In RAWSHOT, you iterate with controls—lens, framing, lighting, and style—so changes are creative direction, not accidental mutations of the product. That reduces the number of “redo” rounds your team needs.

How does RAWSHOT pricing work for lookbook production—what am I paying per output?

For photo generation, pricing is flat per image at about $0.55 per still, with roughly 30–40 seconds per generation and tokens that never expire. If a generation fails, your tokens are refunded, and you can cancel in one click from the pricing page.

This makes planning spring lookbooks easier for both small teams and operators scaling hundreds of variants. You spend per result, not per seat.

Can we plug RAWSHOT into a catalog pipeline instead of generating one image at a time?

Yes. RAWSHOT offers a browser GUI for single-shoot lookbook work and a REST API for catalog-scale pipelines. That lets your team automate batch generation across SKUs while keeping the same garment-led controls and output quality.
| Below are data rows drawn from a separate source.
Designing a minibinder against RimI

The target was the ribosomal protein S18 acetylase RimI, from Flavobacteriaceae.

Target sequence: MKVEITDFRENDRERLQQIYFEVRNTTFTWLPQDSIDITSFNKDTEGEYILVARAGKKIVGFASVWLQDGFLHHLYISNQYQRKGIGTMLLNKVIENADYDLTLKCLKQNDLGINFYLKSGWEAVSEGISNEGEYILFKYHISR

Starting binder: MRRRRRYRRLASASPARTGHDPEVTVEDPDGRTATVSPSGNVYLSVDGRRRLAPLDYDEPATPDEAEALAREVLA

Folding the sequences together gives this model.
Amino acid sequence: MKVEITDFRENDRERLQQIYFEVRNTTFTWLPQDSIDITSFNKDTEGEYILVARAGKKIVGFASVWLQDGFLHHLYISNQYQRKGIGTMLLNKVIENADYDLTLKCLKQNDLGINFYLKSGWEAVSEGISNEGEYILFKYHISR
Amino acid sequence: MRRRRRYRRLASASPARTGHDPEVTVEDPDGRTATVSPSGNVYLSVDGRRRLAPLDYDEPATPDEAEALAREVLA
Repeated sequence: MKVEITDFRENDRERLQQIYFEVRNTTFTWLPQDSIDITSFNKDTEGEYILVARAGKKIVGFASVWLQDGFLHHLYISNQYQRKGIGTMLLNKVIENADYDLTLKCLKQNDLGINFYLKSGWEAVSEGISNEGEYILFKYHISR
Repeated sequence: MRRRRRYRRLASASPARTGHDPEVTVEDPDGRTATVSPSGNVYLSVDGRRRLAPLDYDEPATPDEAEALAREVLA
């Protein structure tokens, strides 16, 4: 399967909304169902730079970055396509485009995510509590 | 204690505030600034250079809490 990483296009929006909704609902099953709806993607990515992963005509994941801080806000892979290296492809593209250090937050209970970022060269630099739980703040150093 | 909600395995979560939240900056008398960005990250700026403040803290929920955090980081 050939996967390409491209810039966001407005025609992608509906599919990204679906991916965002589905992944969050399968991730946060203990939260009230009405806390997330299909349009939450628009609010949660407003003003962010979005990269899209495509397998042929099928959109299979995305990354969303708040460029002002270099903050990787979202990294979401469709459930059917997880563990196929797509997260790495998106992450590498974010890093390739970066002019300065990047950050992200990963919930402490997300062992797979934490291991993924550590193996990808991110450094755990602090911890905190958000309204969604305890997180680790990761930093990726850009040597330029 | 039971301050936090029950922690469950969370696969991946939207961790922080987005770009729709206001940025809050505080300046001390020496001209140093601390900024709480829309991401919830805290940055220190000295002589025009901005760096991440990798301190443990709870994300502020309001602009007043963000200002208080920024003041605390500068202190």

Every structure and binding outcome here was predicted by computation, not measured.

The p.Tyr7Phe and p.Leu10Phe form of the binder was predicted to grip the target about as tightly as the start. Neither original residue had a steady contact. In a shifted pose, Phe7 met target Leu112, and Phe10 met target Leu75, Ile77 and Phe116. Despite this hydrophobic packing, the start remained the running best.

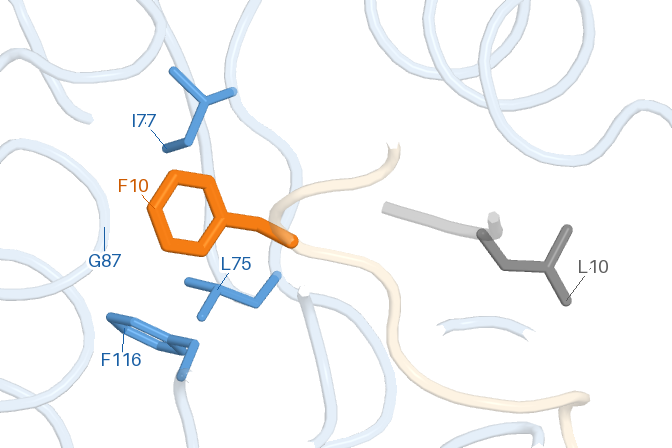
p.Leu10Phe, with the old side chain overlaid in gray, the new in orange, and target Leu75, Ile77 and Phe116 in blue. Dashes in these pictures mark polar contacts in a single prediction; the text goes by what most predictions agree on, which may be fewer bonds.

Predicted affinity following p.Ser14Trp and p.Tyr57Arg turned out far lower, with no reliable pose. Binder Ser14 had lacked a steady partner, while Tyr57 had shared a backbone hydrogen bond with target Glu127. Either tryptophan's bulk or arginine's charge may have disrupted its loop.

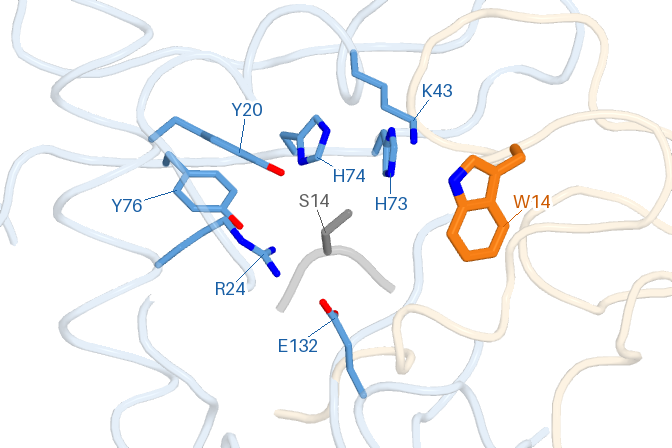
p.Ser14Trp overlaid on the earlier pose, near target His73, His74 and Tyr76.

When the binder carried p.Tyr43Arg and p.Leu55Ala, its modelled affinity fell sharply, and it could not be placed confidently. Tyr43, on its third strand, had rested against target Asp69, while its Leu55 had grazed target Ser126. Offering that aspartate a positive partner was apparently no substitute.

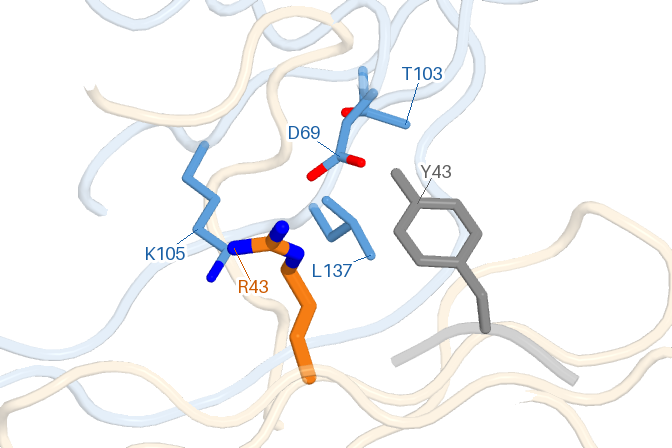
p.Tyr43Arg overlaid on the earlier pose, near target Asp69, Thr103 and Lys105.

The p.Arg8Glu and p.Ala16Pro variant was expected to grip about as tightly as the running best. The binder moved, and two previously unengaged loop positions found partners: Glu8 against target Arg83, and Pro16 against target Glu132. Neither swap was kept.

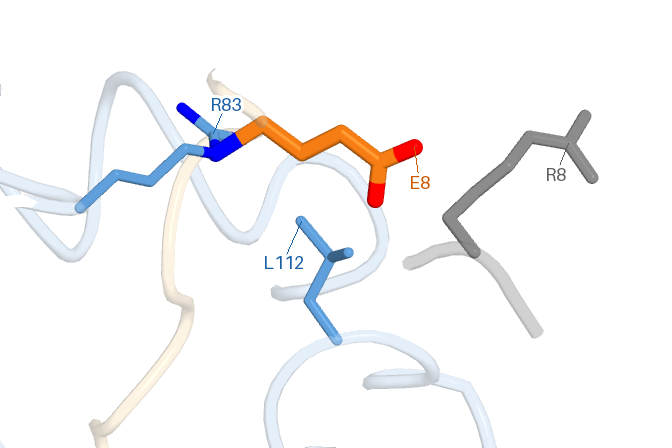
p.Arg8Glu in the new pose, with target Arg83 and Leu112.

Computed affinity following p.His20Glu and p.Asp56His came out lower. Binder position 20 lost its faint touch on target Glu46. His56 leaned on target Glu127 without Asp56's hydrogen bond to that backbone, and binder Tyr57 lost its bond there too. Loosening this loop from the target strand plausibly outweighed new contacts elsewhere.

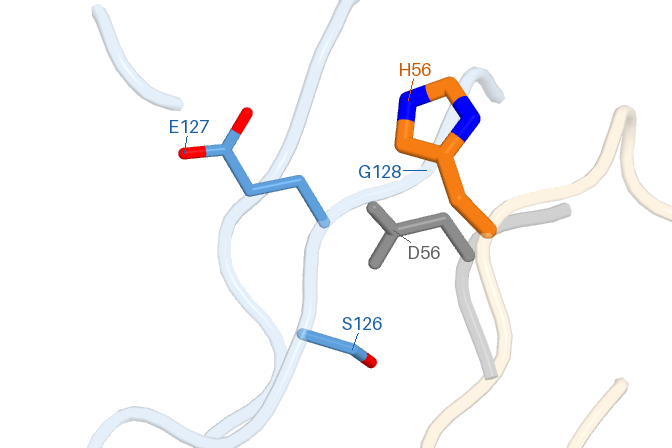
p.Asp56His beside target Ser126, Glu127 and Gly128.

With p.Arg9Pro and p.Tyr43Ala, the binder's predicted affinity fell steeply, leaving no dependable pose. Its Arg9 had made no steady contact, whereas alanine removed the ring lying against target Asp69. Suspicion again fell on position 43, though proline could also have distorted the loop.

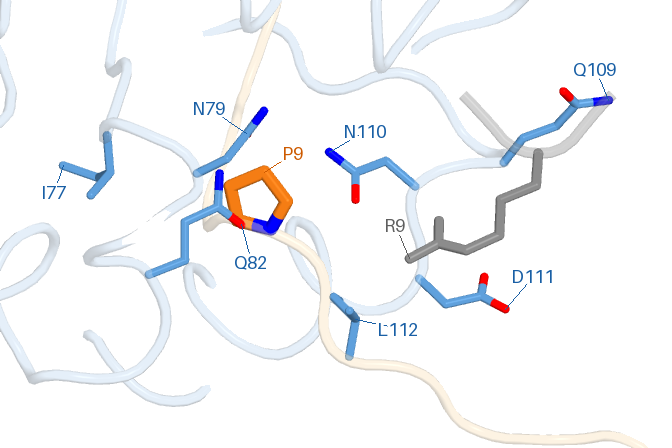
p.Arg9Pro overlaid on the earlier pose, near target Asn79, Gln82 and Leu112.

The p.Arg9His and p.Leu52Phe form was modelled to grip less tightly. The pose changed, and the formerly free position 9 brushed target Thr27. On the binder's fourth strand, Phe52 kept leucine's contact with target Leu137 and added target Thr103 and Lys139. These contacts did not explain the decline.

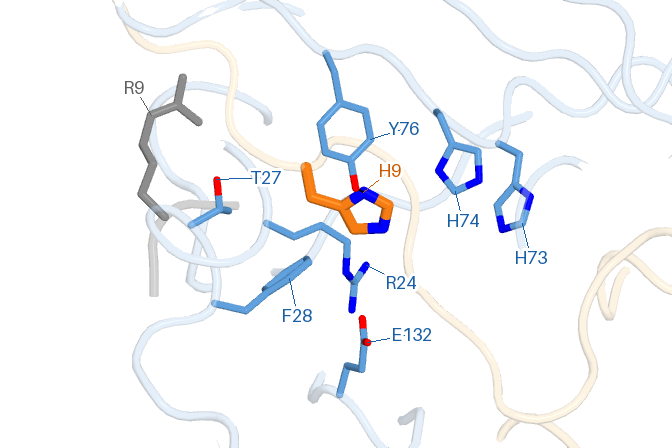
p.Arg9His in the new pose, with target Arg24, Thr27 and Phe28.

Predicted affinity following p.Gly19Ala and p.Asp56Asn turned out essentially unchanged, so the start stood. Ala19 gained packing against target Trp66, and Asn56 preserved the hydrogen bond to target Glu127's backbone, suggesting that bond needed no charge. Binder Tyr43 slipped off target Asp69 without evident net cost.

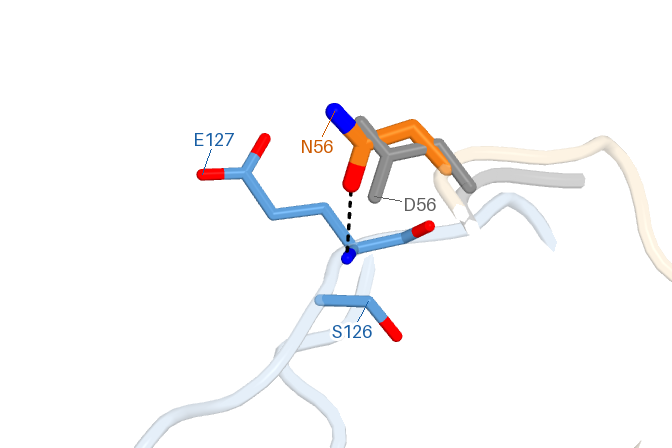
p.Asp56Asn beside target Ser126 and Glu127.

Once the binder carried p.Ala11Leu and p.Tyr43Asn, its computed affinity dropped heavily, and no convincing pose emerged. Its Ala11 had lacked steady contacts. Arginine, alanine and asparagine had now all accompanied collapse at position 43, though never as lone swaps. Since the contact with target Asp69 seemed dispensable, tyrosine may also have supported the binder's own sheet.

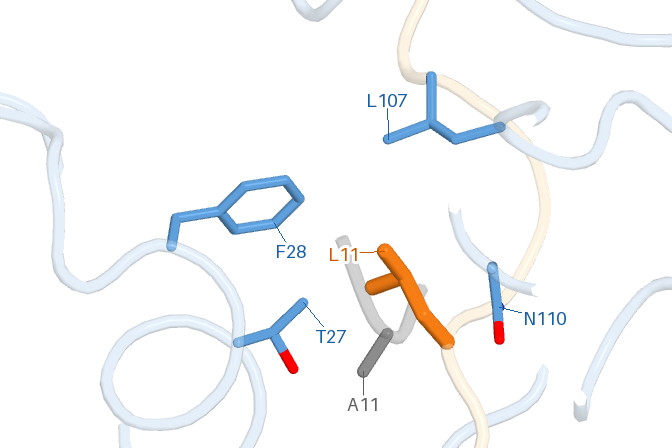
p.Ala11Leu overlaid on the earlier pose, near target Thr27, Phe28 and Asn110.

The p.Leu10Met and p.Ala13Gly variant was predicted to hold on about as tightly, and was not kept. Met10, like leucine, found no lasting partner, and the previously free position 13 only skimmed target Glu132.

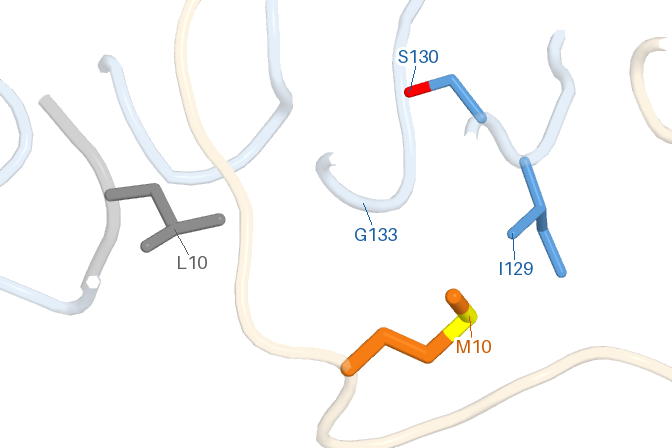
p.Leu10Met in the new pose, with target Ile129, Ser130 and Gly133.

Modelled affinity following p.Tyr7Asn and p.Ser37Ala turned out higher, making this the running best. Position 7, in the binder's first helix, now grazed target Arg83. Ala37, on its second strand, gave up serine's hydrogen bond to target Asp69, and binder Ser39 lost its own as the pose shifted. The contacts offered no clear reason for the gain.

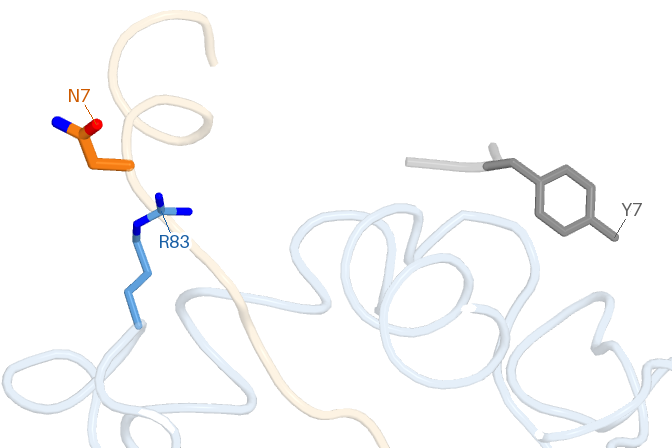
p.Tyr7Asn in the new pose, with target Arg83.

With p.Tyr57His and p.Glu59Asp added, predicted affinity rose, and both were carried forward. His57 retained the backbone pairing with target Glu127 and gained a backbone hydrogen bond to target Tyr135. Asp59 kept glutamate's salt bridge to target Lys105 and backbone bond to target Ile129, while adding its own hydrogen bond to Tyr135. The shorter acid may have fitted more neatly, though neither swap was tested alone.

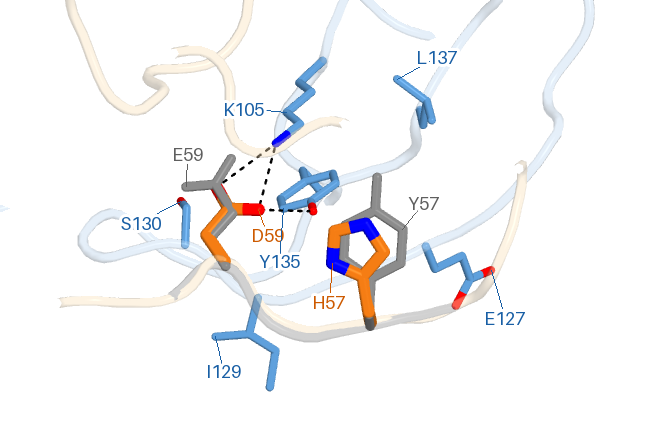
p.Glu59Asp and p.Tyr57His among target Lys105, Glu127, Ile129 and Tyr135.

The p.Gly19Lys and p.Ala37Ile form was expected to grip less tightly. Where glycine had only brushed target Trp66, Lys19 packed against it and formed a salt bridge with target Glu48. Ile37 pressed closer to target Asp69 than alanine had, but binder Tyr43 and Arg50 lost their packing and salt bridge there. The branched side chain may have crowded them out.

When your spring assortment expands, you can run nightly or on-demand batches without re-teaching the creative process. The workflow stays repeatable because settings are structured and production-friendly.

When is RAWSHOT better than DIY prompting in ChatGPT, Midjourney, or generic image models?

It’s better when you need garment fidelity, consistent identity across SKUs, and publishing-ready documentation. DIY prompting often causes invented logos, shifting faces, and unclear commercial-rights framing because each run can behave differently.

RAWSHOT instead provides click-driven direction, C2PA-signed provenance with watermarking, and full commercial rights to every output. For lookbook production, that means fewer rerolls and a cleaner approval story for marketing and commerce teams.